On both occasions I have visited the doctor and explained im on immune suppressant medication, anti- inflammatorys and steroids etc and said I feel I have an infection and both times I have been told "you have no temperature therefore no infection" I understand temperature is a sign of infection but the gp doesnt seem to take into account the medication I take which from my understanding can mask signs of infection?

Do other lupus patients have the same problem? The first infection frightened me as I was so poorly so quickly and I believe it could have been avoided if anti-biotics had been given straight away. Should I get my rhuemy to write to my GP and explain the medication im on?


5 Replies

  • If you can't get anti biotics, eat a lot of raw garlic. Natural anti biotic. I actually have a bottle of oil with garlic in it made from a company for ear infections naturally. Just a thought. My daughter gets at infections often from too much wax in her ear. Natural ear pain healer works everytime. Might work if you get it before it's real bad and you need anti biotics. Sorry for your troubles.

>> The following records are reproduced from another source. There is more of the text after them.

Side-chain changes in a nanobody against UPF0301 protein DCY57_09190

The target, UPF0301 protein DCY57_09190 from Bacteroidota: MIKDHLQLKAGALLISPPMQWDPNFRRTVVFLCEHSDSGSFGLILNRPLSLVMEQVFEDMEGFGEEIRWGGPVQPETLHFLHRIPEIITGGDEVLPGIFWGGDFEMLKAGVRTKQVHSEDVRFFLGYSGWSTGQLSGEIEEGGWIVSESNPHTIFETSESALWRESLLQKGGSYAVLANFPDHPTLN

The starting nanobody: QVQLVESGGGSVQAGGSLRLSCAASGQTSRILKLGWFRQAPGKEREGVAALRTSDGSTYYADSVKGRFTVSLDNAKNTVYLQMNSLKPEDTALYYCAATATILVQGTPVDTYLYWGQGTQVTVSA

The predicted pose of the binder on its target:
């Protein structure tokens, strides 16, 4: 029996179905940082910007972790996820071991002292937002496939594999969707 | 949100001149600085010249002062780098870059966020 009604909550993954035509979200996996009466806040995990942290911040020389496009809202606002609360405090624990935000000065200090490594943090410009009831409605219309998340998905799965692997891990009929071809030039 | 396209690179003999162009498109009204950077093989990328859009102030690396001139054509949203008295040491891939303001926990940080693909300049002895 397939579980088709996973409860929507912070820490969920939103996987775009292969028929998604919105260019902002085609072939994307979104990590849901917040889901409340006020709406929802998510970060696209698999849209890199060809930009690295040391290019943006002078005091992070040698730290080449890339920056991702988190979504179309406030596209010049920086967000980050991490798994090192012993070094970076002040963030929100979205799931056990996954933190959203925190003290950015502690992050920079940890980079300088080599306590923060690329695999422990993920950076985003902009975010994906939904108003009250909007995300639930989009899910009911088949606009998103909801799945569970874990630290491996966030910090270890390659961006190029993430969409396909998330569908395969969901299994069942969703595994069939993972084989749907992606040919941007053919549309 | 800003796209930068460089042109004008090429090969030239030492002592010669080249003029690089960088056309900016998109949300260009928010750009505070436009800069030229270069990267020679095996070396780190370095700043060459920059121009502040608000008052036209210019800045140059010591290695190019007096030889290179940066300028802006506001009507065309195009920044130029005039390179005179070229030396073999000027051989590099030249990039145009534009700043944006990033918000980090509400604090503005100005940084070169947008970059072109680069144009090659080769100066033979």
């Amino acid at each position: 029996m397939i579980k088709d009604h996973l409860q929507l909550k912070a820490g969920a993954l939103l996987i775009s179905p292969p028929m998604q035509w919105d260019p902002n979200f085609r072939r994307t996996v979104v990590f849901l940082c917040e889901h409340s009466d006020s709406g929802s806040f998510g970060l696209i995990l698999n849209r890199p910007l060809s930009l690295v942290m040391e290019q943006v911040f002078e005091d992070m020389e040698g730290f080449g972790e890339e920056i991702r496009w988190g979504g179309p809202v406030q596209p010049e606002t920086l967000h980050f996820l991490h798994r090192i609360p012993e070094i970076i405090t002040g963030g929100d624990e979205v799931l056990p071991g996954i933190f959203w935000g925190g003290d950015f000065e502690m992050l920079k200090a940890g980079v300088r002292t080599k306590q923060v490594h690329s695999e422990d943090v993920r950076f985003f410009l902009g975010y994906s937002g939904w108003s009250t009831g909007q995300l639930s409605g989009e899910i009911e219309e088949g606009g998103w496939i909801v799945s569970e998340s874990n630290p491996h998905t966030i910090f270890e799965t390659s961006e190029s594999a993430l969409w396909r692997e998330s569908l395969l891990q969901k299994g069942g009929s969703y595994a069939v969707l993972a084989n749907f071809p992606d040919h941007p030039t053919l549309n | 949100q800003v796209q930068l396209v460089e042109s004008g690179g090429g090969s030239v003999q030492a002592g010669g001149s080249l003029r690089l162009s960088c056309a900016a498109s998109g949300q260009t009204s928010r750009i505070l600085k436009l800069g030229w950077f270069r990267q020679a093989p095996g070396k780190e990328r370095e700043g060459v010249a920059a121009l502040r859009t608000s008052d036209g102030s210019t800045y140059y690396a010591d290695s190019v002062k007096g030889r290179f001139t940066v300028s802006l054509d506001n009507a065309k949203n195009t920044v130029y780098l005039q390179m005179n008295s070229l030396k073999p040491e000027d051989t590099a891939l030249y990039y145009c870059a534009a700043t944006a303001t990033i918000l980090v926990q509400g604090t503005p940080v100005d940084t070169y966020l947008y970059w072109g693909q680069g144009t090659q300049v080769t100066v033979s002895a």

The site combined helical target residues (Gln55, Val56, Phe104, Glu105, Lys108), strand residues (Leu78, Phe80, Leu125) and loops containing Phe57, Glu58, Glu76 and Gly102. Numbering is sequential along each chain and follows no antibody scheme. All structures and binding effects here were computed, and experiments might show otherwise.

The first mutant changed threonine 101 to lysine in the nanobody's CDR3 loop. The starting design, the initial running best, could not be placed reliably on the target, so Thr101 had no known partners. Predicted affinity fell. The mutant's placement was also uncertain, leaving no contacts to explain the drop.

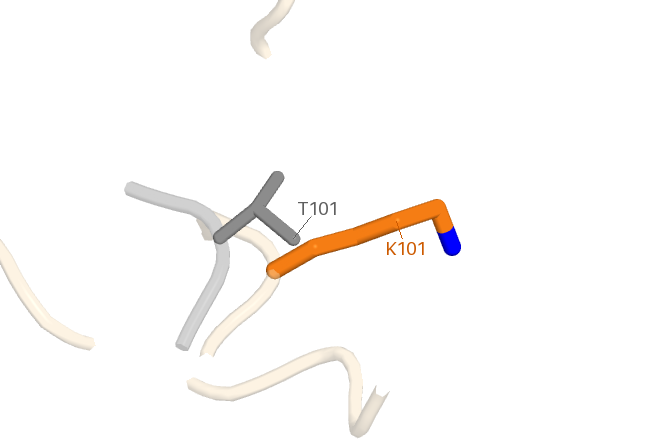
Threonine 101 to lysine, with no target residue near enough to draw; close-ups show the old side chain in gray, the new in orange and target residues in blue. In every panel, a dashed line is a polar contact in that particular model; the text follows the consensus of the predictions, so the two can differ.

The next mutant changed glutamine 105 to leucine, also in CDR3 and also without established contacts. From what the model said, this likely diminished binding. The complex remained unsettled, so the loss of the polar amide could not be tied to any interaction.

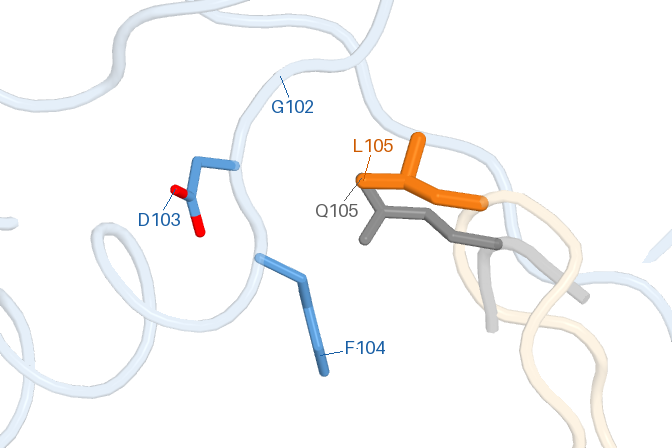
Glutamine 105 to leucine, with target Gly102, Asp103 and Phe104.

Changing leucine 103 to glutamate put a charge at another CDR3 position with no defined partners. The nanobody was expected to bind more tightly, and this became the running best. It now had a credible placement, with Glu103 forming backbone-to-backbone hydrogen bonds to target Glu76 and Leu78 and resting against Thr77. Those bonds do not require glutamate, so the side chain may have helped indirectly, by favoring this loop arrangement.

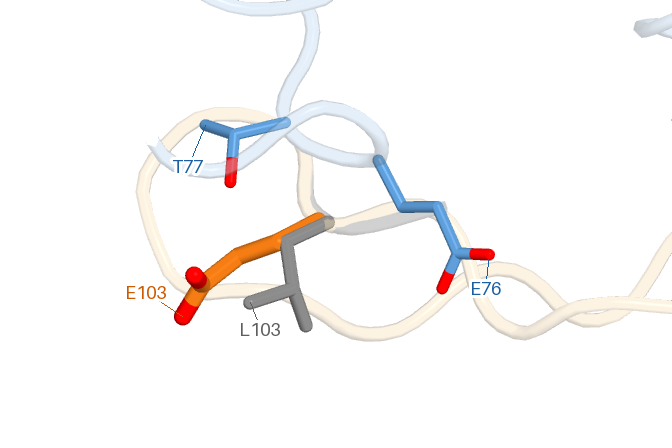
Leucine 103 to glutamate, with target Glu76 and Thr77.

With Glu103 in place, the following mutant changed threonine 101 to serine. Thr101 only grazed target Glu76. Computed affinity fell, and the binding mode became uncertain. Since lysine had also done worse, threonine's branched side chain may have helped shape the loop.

  • That's the only thing with gps not all know about lupus. When I have to go to my gp I ask to see te main to as they know about the illness and they are the ones that knew something was right last year when I had a major sevre flare up before I got diagnosed. Your rhuemy should be sending letters to your gp anyway so they have everything on system. But no harm in asking.

    I'm suffering with two different infections at the moment and I've been doctors once about it got given antibotics and something else but they have not worked so went back Wednesday and got straight referral to specialist as I'm on steroids and microphelate (how ever you spell it).

    Hope all gets sorted no fun being in pain and discomfort

  • Good question!

    I'm lucky because the gp I work most closely with has been very sensible & supportive. Because I've been predisposed to certain infections for decades, my gp lets me have the appropriate prescription antibiotics at hand here at home. E.g. Flucloxacillin for osteomyelitis, Cefalexin for UTIs, and topical antibiotics for eyes, nose, skin. Otherwise, for unusual infections, I log my symptoms & either see a gp right away, or use the out of hours service.

    But, even when I'm dealing with one of my recurrent infections, I am very conscientious about the protocol I follow when deciding I need to actually use the antibiotics I have at home (I keep a symptom log, and include relevant home tests (ursine reagent strips, temperature, photos of anything visual). And I check in with the gp by phone message or by using the surgery out of hours service.

    Natura's point re infection prevention is a good one. Eg for years I've followed a strict regime of UTI prevention which includes supplements, diet, pelvic floor exercises, life style practices and various prescription topicals etc etc, and I know this regime IS effective, but even so infection can get round it! And my understanding is that if we are actually on pred or an immunosuppressant, my understanding is that we need urgent consideration by a member of your medical team

    Oddly enough, I'm off to the surgery today to discuss this very question with my gp...having just had to use my box of cefalexin for a UTI, and now I have a gum infection which isn't responding to my usual treatments and I don't trust my dentist to know how to handle infection in someone with my patient profile

    The way you're being handled by your surgery sounds very casual and uninformed...I hope you can sort this looking forward to reading the replies you get

  • Hi everyone thanks for the replies. My GPs are not very good when it comes to Lupus. I have considered moving but I dont know if ill have the same problem at a new practise.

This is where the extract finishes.